Problem to work on => The expected result is the full set of records, copied precisely, with images dropped.

Excerpted data =>
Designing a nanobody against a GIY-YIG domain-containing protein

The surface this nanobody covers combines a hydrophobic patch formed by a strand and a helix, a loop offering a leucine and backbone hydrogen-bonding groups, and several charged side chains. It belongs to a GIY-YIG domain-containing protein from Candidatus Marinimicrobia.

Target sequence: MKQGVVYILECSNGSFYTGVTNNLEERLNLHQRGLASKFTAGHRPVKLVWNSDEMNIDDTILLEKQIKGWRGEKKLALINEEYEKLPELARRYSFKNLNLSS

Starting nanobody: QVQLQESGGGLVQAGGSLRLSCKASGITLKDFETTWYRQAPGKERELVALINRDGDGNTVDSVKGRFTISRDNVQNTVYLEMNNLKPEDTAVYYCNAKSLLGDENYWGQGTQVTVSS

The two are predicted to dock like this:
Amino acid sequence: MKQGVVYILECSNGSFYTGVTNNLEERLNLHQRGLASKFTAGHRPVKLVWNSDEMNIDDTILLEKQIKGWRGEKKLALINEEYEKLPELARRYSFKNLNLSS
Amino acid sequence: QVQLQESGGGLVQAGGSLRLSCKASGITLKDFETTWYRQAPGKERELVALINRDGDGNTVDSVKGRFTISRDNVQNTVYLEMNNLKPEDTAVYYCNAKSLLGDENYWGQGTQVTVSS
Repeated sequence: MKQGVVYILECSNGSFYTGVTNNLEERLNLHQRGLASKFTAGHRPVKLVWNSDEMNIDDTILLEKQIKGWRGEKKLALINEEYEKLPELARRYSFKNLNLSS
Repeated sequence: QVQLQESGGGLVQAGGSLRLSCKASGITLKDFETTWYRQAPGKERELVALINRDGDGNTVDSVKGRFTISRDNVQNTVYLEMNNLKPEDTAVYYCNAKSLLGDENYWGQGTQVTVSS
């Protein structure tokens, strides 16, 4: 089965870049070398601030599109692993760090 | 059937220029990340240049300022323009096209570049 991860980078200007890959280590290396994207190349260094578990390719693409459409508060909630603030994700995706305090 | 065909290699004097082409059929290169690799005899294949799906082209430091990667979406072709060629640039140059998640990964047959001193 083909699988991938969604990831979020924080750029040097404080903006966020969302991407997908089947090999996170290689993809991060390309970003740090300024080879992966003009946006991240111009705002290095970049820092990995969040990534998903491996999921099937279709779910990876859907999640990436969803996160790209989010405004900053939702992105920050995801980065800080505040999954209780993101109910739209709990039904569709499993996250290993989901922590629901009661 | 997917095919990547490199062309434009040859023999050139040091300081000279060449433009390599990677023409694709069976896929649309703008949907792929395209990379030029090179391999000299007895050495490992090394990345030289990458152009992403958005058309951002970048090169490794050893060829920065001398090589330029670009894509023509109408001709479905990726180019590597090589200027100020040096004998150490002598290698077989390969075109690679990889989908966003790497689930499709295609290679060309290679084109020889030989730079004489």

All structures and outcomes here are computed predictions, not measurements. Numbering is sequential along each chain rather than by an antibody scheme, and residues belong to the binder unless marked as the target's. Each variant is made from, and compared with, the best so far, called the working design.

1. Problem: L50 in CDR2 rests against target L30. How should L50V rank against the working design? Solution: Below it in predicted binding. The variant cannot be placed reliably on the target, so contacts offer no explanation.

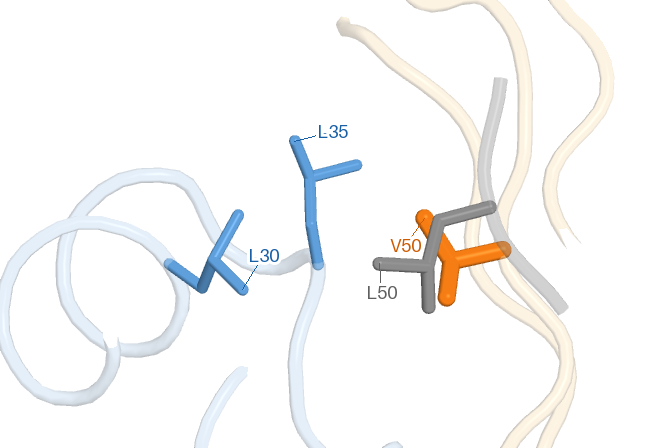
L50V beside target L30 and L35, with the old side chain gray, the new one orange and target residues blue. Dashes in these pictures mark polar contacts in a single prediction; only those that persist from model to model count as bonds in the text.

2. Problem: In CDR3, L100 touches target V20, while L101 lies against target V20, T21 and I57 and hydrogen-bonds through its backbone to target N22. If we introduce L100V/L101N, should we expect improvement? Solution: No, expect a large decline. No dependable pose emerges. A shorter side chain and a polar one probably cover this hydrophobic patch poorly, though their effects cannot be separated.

Exercise solution =>
Designing a nanobody against a GIY-YIG domain-containing protein

The surface this nanobody covers combines a hydrophobic patch formed by a strand and a helix, a loop offering a leucine and backbone hydrogen-bonding groups, and several charged side chains. It belongs to a GIY-YIG domain-containing protein from Candidatus Marinimicrobia.

Target sequence: MKQGVVYILECSNGSFYTGVTNNLEERLNLHQRGLASKFTAGHRPVKLVWNSDEMNIDDTILLEKQIKGWRGEKKLALINEEYEKLPELARRYSFKNLNLSS

Starting nanobody: QVQLQESGGGLVQAGGSLRLSCKASGITLKDFETTWYRQAPGKERELVALINRDGDGNTVDSVKGRFTISRDNVQNTVYLEMNNLKPEDTAVYYCNAKSLLGDENYWGQGTQVTVSS

The two are predicted to dock like this:
Amino acid sequence: MKQGVVYILECSNGSFYTGVTNNLEERLNLHQRGLASKFTAGHRPVKLVWNSDEMNIDDTILLEKQIKGWRGEKKLALINEEYEKLPELARRYSFKNLNLSS
Amino acid sequence: QVQLQESGGGLVQAGGSLRLSCKASGITLKDFETTWYRQAPGKERELVALINRDGDGNTVDSVKGRFTISRDNVQNTVYLEMNNLKPEDTAVYYCNAKSLLGDENYWGQGTQVTVSS
Repeated sequence: MKQGVVYILECSNGSFYTGVTNNLEERLNLHQRGLASKFTAGHRPVKLVWNSDEMNIDDTILLEKQIKGWRGEKKLALINEEYEKLPELARRYSFKNLNLSS
Repeated sequence: QVQLQESGGGLVQAGGSLRLSCKASGITLKDFETTWYRQAPGKERELVALINRDGDGNTVDSVKGRFTISRDNVQNTVYLEMNNLKPEDTAVYYCNAKSLLGDENYWGQGTQVTVSS
């Protein structure tokens, strides 16, 4: 089965870049070398601030599109692993760090 | 059937220029990340240049300022323009096209570049 991860980078200007890959280590290396994207190349260094578990390719693409459409508060909630603030994700995706305090 | 065909290699004097082409059929290169690799005899294949799906082209430091990667979406072709060629640039140059998640990964047959001193 083909699988991938969604990831979020924080750029040097404080903006966020969302991407997908089947090999996170290689993809991060390309970003740090300024080879992966003009946006991240111009705002290095970049820092990995969040990534998903491996999921099937279709779910990876859907999640990436969803996160790209989010405004900053939702992105920050995801980065800080505040999954209780993101109910739209709990039904569709499993996250290993989901922590629901009661 | 997917095919990547490199062309434009040859023999050139040091300081000279060449433009390599990677023409694709069976896929649309703008949907792929395209990379030029090179391999000299007895050495490992090394990345030289990458152009992403958005058309951002970048090169490794050893060829920065001398090589330029670009894509023509109408001709479905990726180019590597090589200027100020040096004998150490002598290698077989390969075109690679990889989908966003790497689930499709295609290679060309290679084109020889030989730079004489």

All structures and outcomes here are computed predictions, not measurements. Numbering is sequential along each chain rather than by an antibody scheme, and residues belong to the binder unless marked as the target's. Each variant is made from, and compared with, the best so far, called the working design.

1. Problem: L50 in CDR2 rests against target L30. How should L50V rank against the working design? Solution: Below it in predicted binding. The variant cannot be placed reliably on the target, so contacts offer no explanation.

L50V beside target L30 and L35, with the old side chain gray, the new one orange and target residues blue. Dashes in these pictures mark polar contacts in a single prediction; only those that persist from model to model count as bonds in the text.

2. Problem: In CDR3, L100 touches target V20, while L101 lies against target V20, T21 and I57 and hydrogen-bonds through its backbone to target N22. If we introduce L100V/L101N, should we expect improvement? Solution: No, expect a large decline. No dependable pose emerges. A shorter side chain and a polar one probably cover this hydrophobic patch poorly, though their effects cannot be separated.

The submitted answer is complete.